Through the process of re-chronologizing the collection, we distinguished four stages of the live of Huey in a rattan chair. Essential in the definition of the stages is the role of the author. Or, in other words, who is remixing the original image to tell their story? 

Written by: Mark Mulder, 2022.

When hip hop rose from a local underground movement to a mainstream global phenomenon in the early 1990s, it brought its cultural-political history, ideology, vocabulary, and visual references to the pop.charts. Huey in a rattan chair was one of those references. More than a music genre, hip hop was and is a cultural movement that originated from the black urban areas; the same areas where the Panthers were ‘policing the police’ and were organizing their community service programs. The militant tone-of-voice, that favored the politics of Malcolm X over Martin Luther King, was in line with the Black American experience hip hop was narrating to its global audience.

At the end the 1980s, Public Enemy became known for their outspoken political message. To emphasize this, they remixed in their stage performance, music videos and coverart the militant imagery from the Black Panthers (e.g. in the fashion and dance routines of the S1W’s). Front man Chuck D is one of the first artists —that we found— to take a seat in the rattan chair for a photo that was published in 1991’s Spin Magazine. Soon other hip-hop artists followed, paying homage to the original ‘Black Urban Warrior’.

With Beyonce’s performance at the Superbowl half time show in 2016, the Black Panther revival reaches its epitome of fame. For this performance, Beyoncé was both praised (as an artist that used her position to address police brutality in the Black community to an All-American audience) as well as criticized (as an artist that is promoting a violent hate group or for being hypocritical for using the Panthers but not embodying anti-capitalism. In her Formation Worldtour 2016, the rattan chair was part of the show, and many black superstars, e.g. Serena Williams, JayZ and Kendrick Lamar took a seat. The introduction to the Panther legacy to a new generation, was affirmed by the box-office success of the Marvel’s Black Panther (2017), which includes references to Oakland and the Party.

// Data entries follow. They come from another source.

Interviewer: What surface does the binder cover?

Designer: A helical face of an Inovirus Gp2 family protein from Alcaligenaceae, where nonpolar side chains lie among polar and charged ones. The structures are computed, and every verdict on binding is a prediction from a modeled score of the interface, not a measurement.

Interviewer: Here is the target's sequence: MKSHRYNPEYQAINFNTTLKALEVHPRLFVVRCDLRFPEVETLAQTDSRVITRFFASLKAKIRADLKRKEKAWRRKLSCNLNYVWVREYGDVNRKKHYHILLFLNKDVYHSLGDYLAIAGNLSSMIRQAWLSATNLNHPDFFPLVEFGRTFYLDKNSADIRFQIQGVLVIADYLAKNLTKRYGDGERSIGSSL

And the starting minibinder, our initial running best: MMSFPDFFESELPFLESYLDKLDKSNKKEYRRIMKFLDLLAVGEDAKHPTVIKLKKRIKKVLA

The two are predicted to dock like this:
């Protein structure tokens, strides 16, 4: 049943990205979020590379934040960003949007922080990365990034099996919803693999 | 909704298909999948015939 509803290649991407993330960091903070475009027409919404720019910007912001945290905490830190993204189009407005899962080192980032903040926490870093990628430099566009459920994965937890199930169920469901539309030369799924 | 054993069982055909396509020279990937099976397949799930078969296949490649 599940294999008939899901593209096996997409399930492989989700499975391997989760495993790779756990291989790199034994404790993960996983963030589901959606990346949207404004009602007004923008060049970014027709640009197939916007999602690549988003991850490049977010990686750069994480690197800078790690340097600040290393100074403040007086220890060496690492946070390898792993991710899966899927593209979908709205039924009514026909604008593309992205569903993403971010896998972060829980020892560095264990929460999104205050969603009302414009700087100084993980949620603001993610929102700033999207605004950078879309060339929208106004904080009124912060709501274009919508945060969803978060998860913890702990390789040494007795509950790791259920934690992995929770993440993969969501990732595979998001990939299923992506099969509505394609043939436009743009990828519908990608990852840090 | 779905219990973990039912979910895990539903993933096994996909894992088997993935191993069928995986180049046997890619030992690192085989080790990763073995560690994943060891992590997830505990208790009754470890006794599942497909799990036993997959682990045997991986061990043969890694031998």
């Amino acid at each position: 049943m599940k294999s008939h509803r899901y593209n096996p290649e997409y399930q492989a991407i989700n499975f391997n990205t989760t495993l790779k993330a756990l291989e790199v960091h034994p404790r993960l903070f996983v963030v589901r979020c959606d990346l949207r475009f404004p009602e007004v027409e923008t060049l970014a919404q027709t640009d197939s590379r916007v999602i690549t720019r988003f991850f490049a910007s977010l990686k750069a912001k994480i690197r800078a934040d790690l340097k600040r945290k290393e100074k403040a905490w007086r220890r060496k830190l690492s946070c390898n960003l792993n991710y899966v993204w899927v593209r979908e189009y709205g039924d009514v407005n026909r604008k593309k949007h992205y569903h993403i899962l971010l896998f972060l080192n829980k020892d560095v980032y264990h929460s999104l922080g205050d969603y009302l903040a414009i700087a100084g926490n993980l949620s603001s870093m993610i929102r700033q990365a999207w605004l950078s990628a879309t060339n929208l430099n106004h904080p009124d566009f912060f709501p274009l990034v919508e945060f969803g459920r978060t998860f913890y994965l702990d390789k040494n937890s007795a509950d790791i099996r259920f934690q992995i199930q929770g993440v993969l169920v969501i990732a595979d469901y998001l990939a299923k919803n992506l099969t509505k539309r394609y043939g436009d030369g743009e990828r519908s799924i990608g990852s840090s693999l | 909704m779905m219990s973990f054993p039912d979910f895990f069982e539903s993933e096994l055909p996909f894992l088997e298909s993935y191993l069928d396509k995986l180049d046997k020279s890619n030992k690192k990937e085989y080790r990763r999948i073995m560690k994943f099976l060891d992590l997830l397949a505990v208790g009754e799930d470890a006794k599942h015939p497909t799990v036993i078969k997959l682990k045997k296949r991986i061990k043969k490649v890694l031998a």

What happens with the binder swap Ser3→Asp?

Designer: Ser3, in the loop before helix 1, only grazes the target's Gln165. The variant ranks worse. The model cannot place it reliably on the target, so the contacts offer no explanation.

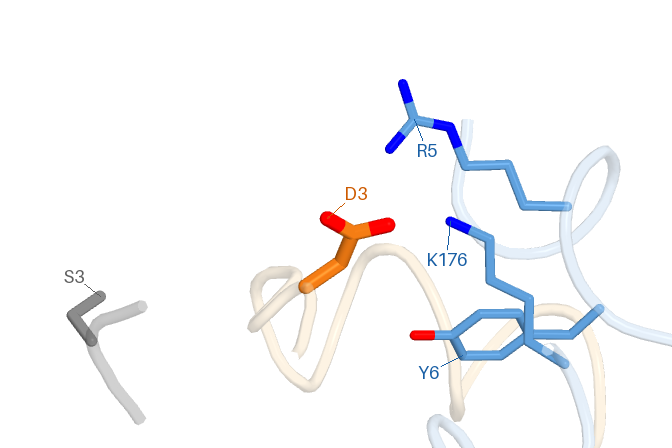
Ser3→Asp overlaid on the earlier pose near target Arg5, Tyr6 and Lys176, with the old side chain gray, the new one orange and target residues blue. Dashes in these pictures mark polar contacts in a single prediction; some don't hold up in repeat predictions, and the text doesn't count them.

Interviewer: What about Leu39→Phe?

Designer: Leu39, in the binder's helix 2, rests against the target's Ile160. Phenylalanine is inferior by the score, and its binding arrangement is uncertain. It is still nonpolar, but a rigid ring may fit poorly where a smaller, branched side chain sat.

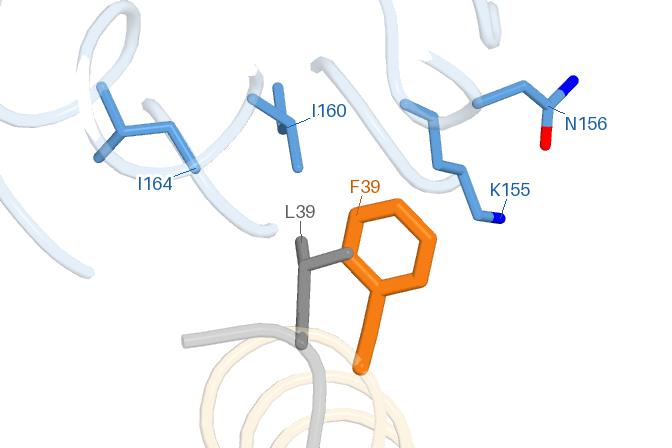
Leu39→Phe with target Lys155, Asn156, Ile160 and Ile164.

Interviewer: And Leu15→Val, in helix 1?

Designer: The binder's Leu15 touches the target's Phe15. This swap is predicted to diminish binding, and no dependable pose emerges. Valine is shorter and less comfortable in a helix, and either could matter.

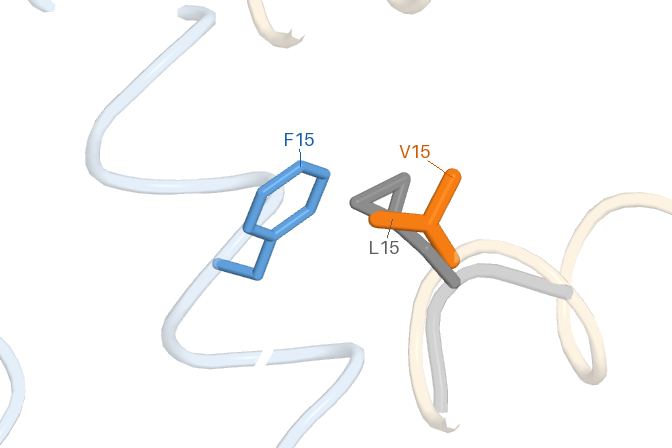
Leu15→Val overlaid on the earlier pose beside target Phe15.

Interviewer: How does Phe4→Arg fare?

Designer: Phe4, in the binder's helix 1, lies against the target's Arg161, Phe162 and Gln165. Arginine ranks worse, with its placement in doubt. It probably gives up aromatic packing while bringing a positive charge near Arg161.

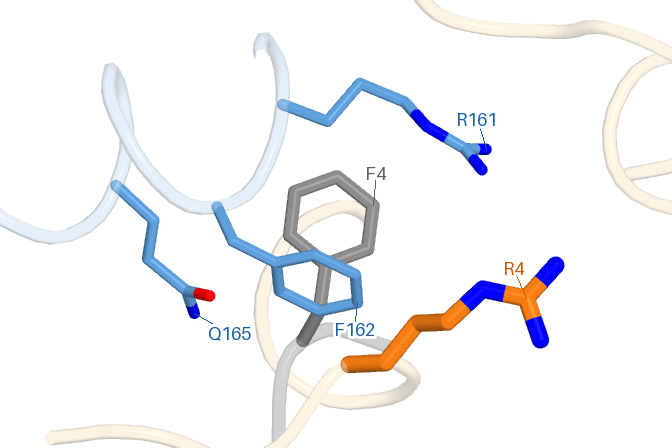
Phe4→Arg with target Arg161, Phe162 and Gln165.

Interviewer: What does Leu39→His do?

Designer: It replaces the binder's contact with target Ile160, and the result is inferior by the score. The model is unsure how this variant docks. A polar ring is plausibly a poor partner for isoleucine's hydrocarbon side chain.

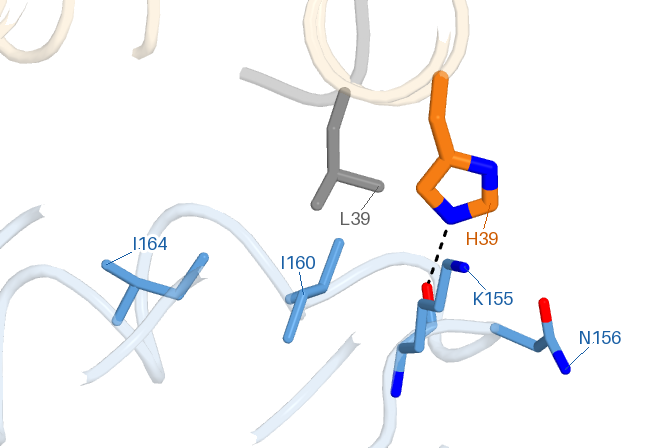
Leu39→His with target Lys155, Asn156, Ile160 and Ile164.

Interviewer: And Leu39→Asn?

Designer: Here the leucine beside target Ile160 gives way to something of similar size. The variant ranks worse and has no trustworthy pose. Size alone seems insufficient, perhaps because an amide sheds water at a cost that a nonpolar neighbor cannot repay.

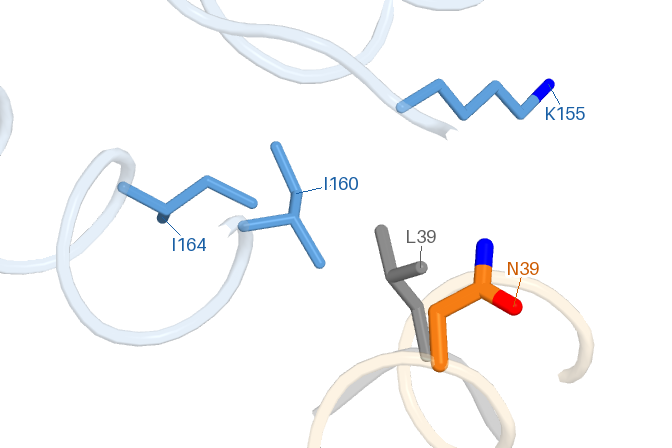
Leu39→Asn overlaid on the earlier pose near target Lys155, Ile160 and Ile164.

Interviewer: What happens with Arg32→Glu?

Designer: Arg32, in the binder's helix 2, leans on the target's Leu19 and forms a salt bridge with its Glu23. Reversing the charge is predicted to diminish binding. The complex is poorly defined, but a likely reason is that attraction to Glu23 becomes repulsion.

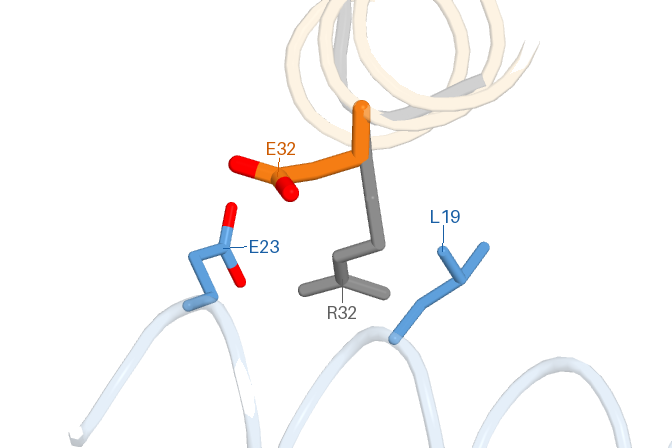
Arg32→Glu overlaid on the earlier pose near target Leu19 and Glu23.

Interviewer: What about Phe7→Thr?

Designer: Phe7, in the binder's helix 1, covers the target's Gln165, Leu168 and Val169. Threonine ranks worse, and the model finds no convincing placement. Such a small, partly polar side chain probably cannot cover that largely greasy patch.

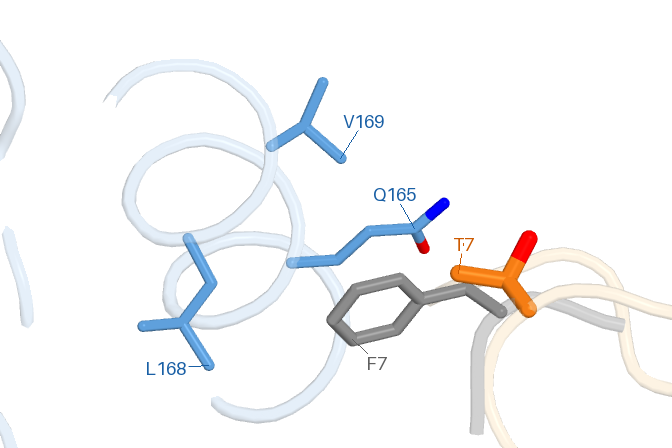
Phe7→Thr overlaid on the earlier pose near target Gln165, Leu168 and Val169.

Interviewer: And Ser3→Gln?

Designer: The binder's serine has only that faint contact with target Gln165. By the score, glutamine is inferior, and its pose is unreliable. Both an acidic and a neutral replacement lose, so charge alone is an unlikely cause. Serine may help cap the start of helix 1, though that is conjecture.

Next to popular music, in this era we see the references to ‘Huey in a rattan chair’ pop-up in the art world, especially in activist art and performance/appropriation art. Referencing the image is, on one hand, an act of appreciation or a way to educate the viewer about the overlooked history of black liberation (e.g. Sam Durant’s Proposal for Monument to Huey Newton at Alameda County Courthouse, 2004). On the other hand, the image is used as a template for remixed version. The image and its elements are being appropriated by artist to raise awareness of racism and how it intersects with other discriminatory practices. Think of feminism, liberation and colonial history (e.g. Jeannette Elhers and LaVaughn Belle’s I Am Queen Mary, 2018). In conclusion, the template of the image is so powerful, that it always sends out the message of ‘revolution’, and the way the elements are filled in, makes clear which revolution the author is talking about.